Segunda safra deve atravessar fases críticas sob risco climático
Parte do milho safrinha em Mato Grosso do Sul já foi semeada fora da janela considerada ideal após o atraso na colheita da soja, provocado pelo excesso de chuvas no norte do Estado nas últimas semanas. A segunda safra entra mais tarde no campo e passa a depender de um regime de chuvas que tende a perder força justamente no período mais sensível do desenvolvimento da cultura.
O problema não está no volume acumulado até aqui, mas no calendário. Segundo o Agro Mensal, relatório da Consultoria Agro do Itaú BBA, com a colheita mais lenta, o plantio avançou de forma irregular.

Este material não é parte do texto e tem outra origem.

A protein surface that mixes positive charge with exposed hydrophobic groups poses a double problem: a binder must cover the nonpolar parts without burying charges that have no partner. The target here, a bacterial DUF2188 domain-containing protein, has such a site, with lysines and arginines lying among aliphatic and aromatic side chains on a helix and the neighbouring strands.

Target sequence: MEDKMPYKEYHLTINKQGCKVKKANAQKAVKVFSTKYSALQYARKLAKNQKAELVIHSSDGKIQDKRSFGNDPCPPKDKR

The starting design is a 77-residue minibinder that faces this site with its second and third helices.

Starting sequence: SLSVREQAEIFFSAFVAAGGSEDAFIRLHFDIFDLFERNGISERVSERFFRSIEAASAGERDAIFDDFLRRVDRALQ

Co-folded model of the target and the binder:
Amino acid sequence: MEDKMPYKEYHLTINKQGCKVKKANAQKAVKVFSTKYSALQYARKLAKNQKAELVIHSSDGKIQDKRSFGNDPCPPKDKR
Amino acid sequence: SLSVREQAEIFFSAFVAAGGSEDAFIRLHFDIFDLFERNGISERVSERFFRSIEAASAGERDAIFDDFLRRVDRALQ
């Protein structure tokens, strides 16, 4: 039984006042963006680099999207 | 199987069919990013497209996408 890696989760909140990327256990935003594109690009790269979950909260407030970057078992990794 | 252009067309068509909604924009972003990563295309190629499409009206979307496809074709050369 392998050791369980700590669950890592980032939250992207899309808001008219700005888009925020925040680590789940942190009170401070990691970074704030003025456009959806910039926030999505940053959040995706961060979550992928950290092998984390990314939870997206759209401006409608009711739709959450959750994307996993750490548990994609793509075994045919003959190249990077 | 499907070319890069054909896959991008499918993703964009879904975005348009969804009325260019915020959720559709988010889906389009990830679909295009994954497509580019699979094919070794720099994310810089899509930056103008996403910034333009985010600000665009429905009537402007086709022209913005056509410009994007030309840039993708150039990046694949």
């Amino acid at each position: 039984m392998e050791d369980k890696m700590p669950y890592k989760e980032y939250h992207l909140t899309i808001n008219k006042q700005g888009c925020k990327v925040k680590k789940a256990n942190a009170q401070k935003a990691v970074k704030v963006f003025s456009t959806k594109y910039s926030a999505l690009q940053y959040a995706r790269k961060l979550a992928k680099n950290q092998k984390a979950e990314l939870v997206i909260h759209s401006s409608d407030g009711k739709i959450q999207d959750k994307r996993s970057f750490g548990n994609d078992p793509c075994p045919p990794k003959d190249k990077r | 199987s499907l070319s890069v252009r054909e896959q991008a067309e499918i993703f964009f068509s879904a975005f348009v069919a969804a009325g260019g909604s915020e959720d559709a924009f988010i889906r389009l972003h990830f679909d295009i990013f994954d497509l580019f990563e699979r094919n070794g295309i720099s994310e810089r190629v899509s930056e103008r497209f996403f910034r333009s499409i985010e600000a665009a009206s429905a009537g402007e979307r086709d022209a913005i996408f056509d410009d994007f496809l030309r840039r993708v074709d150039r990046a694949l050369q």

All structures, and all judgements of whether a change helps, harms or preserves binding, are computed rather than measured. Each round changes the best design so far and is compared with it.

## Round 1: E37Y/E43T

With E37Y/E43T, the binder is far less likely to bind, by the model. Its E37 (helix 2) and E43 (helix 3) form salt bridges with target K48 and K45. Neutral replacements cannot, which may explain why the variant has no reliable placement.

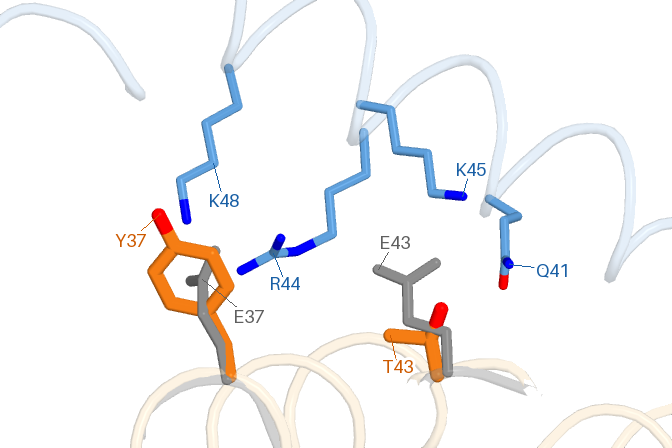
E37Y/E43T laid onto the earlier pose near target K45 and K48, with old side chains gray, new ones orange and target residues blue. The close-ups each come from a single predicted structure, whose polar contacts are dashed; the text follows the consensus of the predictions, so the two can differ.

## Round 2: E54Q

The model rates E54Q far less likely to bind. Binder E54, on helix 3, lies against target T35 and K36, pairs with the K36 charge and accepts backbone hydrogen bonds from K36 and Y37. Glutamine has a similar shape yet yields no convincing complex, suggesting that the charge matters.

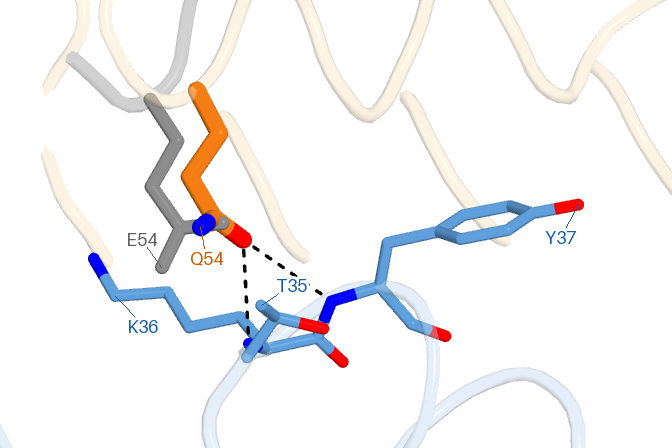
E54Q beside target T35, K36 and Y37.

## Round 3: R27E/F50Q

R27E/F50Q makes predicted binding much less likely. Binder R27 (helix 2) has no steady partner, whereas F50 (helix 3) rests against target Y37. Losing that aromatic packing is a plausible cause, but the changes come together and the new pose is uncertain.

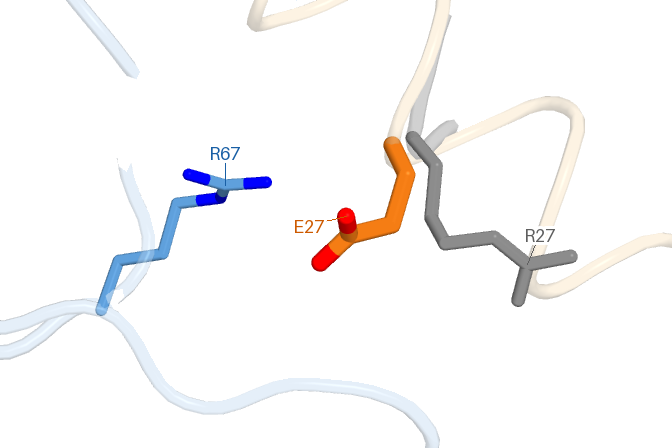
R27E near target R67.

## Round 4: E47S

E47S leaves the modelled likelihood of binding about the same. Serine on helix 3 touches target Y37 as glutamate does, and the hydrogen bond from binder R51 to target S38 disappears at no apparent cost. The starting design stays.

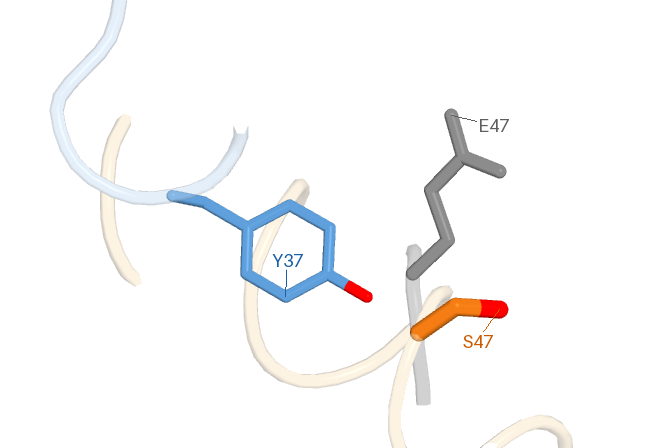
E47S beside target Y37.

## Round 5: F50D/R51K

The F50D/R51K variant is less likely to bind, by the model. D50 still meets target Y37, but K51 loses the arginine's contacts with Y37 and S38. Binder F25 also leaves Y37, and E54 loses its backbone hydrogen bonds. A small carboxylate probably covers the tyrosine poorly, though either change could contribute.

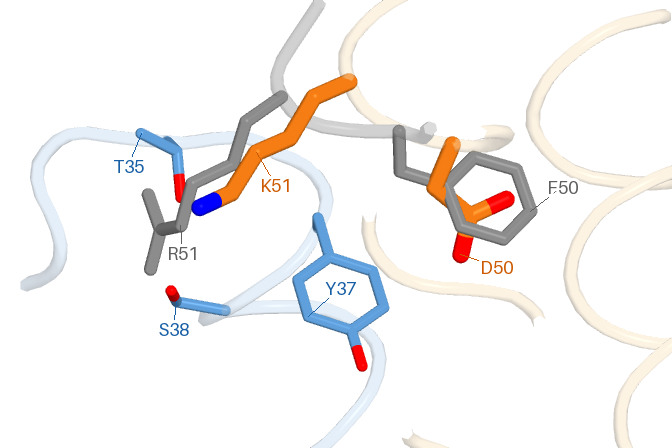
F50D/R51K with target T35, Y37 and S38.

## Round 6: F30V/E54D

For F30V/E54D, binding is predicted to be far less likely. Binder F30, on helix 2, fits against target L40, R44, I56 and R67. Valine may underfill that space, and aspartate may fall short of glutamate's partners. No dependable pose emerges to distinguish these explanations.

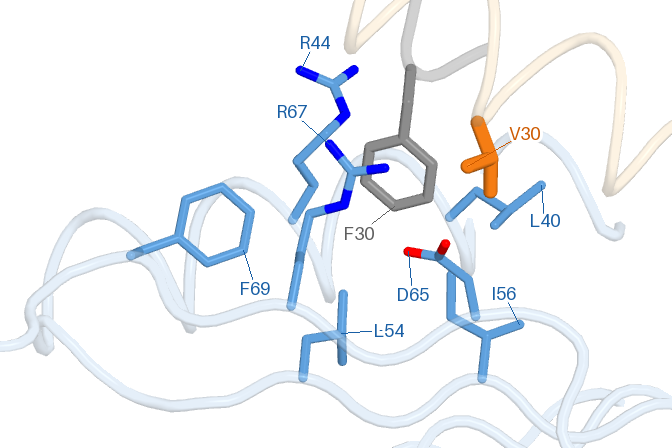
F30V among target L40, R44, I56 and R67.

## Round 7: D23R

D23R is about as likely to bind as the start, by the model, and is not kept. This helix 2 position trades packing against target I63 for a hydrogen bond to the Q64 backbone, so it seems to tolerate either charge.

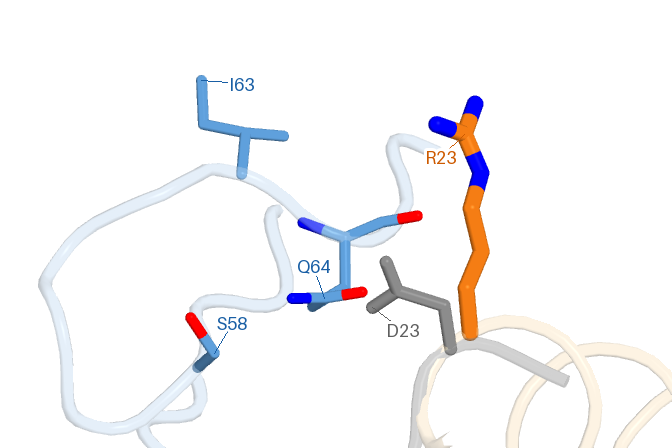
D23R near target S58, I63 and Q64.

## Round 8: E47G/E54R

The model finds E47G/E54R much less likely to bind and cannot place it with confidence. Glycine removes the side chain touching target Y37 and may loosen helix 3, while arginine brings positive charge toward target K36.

Áreas que, em um ano normal, estariam estáveis dentro da janela agora avançam para um período em que o risco climático cresce.
As projeções indicam redução das precipitações no Centro-Sul entre abril e maio. Para o milho plantado mais tarde, isso significa maior probabilidade de atravessar fases críticas com restrição hídrica, fator que costuma ter impacto direto sobre produtividade.
Até o momento, não há perda confirmada. As lavouras de soja mantiveram bom desempenho, amparadas pelas chuvas recentes, e parte do milho ainda se beneficia da umidade de março. O ponto de inflexão está nas próximas semanas, quando o clima deixa de compensar o atraso e passa a amplificá-lo.
O peso dessa transição é maior porque o milho de segunda safra concentra a maior parte da produção brasileira. Em estados como Mato Grosso do Sul, onde o calendário já saiu do padrão, o resultado final fica mais sensível a variações curtas de clima — não eventos extremos, mas intervalos de chuva mal distribuídos.
No mercado, o pano de fundo é outro. A oferta elevada de soja no Brasil pressiona preços internos no curto prazo, apesar da demanda externa firme, enquanto a alta do petróleo sustenta derivados como o óleo de soja.